• _PROMPT_:
Check every line below for the word "aspartate" and copy each one that has it.

Data records:
[Start of Attachment]

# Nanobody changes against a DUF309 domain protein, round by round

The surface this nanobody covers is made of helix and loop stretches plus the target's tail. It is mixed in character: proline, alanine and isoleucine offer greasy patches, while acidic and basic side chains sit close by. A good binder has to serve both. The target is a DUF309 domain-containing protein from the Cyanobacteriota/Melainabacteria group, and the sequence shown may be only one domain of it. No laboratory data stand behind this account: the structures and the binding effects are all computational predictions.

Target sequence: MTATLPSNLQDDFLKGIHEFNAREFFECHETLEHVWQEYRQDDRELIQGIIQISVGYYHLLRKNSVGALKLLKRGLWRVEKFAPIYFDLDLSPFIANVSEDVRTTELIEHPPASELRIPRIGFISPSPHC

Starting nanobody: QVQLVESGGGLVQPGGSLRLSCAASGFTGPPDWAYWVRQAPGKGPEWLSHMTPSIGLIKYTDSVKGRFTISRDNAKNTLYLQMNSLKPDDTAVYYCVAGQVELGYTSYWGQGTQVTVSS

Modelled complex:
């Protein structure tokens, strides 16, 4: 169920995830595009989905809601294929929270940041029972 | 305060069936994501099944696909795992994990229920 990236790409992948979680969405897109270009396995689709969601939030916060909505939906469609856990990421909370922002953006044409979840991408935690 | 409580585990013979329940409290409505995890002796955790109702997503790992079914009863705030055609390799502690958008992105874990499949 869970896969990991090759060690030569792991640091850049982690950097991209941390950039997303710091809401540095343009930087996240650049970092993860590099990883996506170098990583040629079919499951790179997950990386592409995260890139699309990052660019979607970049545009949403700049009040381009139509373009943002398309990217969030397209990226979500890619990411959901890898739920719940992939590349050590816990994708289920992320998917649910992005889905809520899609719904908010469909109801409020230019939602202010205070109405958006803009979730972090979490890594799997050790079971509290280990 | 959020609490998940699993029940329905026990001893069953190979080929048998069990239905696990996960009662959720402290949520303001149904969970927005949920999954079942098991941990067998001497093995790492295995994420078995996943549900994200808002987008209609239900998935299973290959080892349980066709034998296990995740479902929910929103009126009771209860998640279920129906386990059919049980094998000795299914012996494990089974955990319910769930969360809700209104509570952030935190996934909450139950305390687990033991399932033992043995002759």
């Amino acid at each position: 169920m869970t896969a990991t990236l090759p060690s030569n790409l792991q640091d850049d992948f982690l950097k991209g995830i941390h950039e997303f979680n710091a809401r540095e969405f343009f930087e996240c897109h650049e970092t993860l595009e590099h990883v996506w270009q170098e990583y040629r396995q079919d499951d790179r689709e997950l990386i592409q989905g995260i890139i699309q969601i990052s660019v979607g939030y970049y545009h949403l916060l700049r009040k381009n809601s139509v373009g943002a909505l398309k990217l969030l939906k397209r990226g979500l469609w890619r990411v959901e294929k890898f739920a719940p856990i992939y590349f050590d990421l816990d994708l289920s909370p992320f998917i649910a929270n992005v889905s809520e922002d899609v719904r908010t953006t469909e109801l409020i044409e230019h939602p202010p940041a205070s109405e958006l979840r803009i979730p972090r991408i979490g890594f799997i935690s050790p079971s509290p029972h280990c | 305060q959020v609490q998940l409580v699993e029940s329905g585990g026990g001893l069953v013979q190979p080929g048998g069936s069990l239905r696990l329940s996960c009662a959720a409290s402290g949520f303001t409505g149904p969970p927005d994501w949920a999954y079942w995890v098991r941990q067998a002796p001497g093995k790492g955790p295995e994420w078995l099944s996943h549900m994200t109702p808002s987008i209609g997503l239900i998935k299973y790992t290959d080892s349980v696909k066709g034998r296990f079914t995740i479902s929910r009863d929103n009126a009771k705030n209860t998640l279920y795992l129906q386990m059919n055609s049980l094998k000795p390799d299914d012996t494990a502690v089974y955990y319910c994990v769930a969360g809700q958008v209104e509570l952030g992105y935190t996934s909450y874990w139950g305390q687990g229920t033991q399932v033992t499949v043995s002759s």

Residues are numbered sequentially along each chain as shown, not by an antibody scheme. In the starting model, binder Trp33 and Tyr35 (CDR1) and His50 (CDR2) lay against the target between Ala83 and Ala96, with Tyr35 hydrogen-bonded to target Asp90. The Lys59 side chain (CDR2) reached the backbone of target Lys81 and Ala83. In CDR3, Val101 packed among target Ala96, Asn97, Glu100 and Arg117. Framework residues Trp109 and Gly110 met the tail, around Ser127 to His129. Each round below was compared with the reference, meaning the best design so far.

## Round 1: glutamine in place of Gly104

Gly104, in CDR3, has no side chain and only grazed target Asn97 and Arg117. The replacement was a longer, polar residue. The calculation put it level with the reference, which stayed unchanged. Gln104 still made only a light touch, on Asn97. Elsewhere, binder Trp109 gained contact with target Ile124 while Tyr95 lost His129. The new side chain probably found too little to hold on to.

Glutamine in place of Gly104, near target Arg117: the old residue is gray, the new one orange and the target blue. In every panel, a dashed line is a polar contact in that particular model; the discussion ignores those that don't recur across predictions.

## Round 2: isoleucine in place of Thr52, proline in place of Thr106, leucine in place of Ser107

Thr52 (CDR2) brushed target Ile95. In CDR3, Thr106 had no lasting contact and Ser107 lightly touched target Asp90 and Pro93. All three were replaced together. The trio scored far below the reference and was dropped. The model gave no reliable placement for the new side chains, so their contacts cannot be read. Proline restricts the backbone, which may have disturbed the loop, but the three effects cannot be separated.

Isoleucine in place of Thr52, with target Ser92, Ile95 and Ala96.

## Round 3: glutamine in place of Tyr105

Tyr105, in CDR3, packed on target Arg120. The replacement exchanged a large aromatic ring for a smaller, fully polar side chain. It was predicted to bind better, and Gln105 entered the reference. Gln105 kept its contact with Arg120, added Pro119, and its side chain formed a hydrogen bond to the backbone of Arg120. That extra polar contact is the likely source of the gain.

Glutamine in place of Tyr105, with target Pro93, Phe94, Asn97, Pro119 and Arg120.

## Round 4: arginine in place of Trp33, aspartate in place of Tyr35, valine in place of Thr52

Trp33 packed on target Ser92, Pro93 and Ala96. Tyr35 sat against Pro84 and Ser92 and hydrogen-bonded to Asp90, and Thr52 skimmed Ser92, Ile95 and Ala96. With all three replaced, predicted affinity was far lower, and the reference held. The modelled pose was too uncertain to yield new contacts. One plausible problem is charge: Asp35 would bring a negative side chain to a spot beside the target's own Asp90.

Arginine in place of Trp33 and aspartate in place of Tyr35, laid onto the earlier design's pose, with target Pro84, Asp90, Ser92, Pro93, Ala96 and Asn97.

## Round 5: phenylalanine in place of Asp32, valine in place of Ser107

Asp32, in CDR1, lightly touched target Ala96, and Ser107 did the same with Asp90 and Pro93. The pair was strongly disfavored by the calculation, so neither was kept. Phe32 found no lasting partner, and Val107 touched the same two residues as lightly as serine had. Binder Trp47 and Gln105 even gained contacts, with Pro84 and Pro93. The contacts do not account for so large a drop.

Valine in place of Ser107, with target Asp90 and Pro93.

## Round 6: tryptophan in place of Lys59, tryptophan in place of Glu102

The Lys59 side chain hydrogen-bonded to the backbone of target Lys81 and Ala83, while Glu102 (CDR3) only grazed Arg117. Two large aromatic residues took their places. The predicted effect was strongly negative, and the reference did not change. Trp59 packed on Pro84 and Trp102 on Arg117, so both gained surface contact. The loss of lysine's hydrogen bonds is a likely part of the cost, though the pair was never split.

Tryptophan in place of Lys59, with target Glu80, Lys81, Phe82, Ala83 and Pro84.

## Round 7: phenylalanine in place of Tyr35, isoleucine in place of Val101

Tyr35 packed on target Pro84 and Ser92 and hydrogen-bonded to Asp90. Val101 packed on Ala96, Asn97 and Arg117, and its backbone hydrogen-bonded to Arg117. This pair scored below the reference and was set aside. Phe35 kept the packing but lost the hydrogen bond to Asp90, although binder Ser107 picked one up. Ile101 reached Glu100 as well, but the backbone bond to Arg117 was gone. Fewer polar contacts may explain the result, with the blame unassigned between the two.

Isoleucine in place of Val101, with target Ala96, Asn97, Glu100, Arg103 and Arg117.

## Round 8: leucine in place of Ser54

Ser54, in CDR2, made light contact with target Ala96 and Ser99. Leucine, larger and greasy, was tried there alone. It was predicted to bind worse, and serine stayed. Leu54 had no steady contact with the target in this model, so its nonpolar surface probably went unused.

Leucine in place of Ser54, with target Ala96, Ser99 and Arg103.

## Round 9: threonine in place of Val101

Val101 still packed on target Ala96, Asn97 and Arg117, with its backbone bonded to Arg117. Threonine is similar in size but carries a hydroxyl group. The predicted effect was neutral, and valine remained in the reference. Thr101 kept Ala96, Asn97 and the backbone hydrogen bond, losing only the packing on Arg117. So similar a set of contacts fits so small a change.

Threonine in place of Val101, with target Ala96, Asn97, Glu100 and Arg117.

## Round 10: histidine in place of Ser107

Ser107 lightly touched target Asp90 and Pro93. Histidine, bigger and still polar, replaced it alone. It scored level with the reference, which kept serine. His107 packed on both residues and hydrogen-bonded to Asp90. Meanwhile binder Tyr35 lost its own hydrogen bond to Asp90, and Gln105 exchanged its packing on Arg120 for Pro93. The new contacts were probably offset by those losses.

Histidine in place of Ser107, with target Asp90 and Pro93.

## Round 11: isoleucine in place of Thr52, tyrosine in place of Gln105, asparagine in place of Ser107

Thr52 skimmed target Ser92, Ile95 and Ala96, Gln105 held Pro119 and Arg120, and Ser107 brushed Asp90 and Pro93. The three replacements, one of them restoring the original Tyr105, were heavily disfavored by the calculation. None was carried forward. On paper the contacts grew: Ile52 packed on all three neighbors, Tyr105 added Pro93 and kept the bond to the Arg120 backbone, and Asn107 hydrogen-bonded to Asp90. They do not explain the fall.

[End of Attachment]

• _TASK RESPONSE_:
## Round 4: arginine in place of Trp33, aspartate in place of Tyr35, valine in place of Thr52
Arginine in place of Trp33 and aspartate in place of Tyr35, laid onto the earlier design's pose, with target Pro84, Asp90, Ser92, Pro93, Ala96 and Asn97.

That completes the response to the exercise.